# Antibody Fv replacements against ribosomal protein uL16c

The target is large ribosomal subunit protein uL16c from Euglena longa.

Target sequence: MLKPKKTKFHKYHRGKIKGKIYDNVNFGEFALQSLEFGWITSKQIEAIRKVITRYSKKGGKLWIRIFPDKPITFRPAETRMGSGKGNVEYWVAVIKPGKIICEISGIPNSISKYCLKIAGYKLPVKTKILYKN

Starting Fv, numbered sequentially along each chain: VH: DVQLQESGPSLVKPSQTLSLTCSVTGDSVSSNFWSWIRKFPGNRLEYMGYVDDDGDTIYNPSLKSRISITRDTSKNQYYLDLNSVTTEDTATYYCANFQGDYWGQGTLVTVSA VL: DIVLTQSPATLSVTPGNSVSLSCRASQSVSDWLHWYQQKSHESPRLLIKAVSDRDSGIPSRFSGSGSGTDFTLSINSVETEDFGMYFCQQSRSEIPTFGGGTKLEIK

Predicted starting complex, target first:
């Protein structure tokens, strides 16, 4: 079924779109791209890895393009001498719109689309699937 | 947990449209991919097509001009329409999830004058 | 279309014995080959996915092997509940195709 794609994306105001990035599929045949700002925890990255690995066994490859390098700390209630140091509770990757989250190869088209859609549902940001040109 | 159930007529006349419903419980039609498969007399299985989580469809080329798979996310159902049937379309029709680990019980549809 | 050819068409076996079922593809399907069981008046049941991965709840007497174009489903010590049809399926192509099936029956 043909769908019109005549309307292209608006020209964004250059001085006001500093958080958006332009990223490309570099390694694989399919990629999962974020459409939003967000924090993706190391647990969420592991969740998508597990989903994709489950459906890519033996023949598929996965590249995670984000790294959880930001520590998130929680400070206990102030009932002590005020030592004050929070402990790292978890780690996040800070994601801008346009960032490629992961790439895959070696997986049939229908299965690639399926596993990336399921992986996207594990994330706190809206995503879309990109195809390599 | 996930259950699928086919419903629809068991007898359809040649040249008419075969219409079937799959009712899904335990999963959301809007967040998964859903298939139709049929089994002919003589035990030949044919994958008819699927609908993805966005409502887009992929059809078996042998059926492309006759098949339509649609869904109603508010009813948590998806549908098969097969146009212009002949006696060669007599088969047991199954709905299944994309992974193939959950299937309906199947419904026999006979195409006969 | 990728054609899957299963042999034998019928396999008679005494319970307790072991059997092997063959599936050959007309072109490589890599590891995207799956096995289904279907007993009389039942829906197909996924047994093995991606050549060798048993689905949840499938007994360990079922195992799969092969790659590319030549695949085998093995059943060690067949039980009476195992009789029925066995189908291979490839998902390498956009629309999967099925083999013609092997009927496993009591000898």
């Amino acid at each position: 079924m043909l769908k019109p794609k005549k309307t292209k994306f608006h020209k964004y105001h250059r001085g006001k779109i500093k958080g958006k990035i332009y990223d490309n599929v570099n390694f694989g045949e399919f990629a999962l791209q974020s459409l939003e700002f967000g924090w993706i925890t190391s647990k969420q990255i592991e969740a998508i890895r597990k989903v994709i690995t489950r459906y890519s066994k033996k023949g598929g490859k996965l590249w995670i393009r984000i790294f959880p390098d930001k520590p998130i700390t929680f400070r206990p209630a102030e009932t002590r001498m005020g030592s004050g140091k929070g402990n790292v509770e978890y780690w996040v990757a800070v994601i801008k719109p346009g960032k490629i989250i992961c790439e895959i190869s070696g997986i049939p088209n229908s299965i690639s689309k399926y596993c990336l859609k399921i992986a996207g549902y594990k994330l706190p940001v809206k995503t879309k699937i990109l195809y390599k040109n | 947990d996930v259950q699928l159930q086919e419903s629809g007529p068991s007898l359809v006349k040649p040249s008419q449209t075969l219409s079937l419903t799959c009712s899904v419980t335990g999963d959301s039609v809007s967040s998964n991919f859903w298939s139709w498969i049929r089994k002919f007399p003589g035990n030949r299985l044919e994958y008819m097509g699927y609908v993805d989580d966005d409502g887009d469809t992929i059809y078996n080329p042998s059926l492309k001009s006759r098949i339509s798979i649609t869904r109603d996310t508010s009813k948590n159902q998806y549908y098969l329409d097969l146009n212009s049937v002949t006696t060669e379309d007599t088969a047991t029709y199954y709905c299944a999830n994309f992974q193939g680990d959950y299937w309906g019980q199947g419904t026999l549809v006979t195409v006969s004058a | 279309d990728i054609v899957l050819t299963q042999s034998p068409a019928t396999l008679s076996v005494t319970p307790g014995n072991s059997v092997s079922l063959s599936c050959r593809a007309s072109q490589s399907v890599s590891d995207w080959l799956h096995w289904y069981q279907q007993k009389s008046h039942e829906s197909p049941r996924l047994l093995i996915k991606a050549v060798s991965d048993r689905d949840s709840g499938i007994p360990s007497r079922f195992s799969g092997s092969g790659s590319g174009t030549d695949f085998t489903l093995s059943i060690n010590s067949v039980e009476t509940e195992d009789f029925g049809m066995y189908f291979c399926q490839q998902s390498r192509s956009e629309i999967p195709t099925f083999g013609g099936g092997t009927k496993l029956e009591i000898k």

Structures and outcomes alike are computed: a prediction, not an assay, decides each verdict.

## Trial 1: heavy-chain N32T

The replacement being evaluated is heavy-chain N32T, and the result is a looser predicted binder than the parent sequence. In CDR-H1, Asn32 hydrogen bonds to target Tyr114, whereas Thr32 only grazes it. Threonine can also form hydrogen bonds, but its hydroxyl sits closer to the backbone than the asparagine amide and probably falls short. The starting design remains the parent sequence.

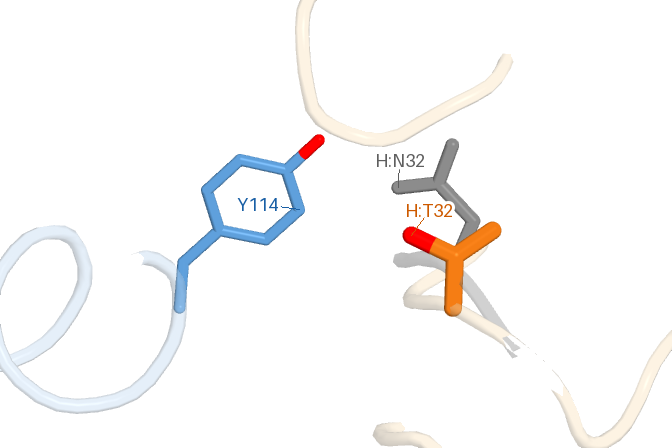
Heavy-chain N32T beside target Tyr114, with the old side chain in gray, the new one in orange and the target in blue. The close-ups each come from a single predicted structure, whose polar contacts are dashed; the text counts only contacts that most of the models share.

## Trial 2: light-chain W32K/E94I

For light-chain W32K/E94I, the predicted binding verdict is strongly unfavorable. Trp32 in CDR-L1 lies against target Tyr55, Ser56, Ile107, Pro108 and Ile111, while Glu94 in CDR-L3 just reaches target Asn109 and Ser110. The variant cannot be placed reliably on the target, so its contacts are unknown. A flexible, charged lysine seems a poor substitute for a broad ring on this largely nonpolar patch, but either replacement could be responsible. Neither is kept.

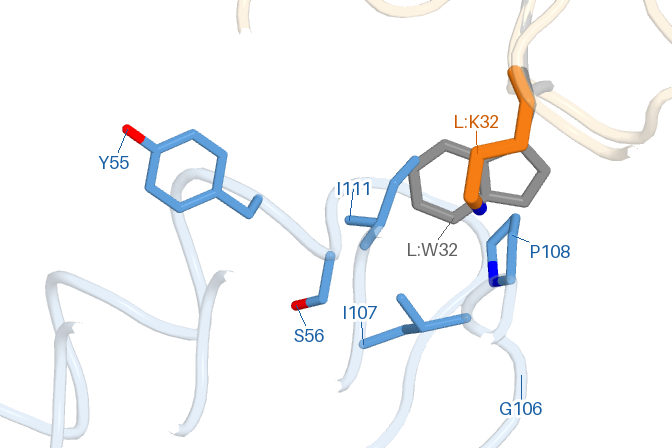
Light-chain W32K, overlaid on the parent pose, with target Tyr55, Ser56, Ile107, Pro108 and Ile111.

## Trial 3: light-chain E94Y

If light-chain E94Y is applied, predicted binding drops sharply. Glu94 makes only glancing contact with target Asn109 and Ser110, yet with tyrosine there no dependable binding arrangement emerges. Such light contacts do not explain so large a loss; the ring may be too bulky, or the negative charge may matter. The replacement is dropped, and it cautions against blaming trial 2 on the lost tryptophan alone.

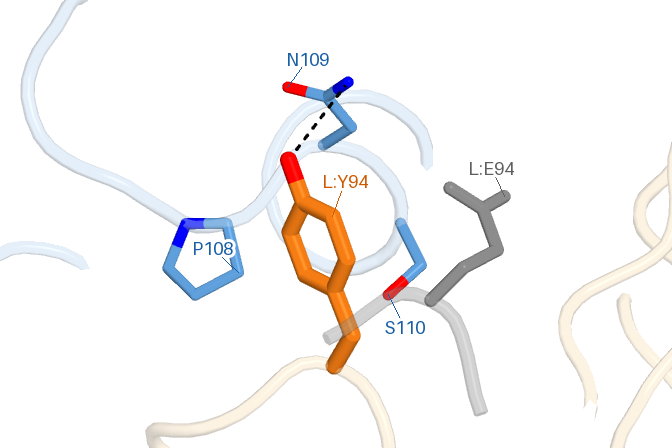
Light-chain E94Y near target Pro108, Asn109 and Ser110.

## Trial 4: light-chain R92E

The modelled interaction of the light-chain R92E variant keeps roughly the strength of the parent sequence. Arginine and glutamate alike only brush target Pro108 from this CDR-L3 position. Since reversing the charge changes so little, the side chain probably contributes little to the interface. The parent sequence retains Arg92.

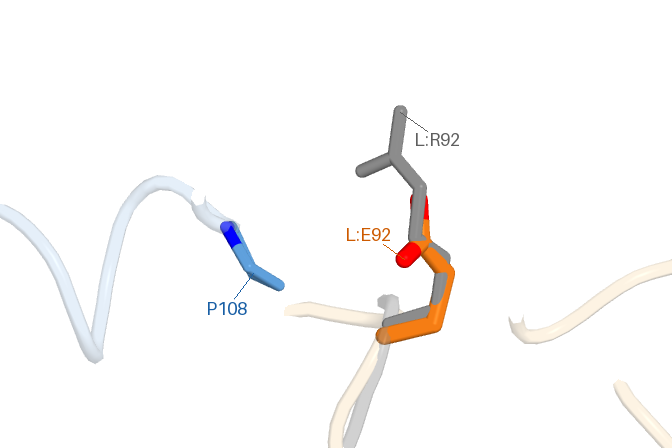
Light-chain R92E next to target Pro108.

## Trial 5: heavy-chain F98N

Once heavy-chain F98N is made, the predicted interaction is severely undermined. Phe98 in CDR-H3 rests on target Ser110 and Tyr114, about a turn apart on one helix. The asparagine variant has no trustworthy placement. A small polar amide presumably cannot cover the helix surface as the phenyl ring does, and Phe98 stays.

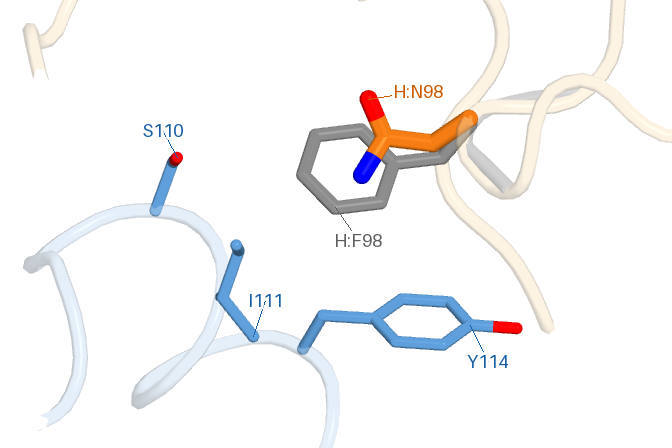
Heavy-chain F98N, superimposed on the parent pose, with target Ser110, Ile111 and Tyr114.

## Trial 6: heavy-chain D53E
────────
> **What the task requires**
In the records above, find each line with the word "pose" and copy it out.

> **Reply**
Light-chain W32K, overlaid on the parent pose, with target Tyr55, Ser56, Ile107, Pro108 and Ile111.
Heavy-chain F98N, superimposed on the parent pose, with target Ser110, Ile111 and Tyr114.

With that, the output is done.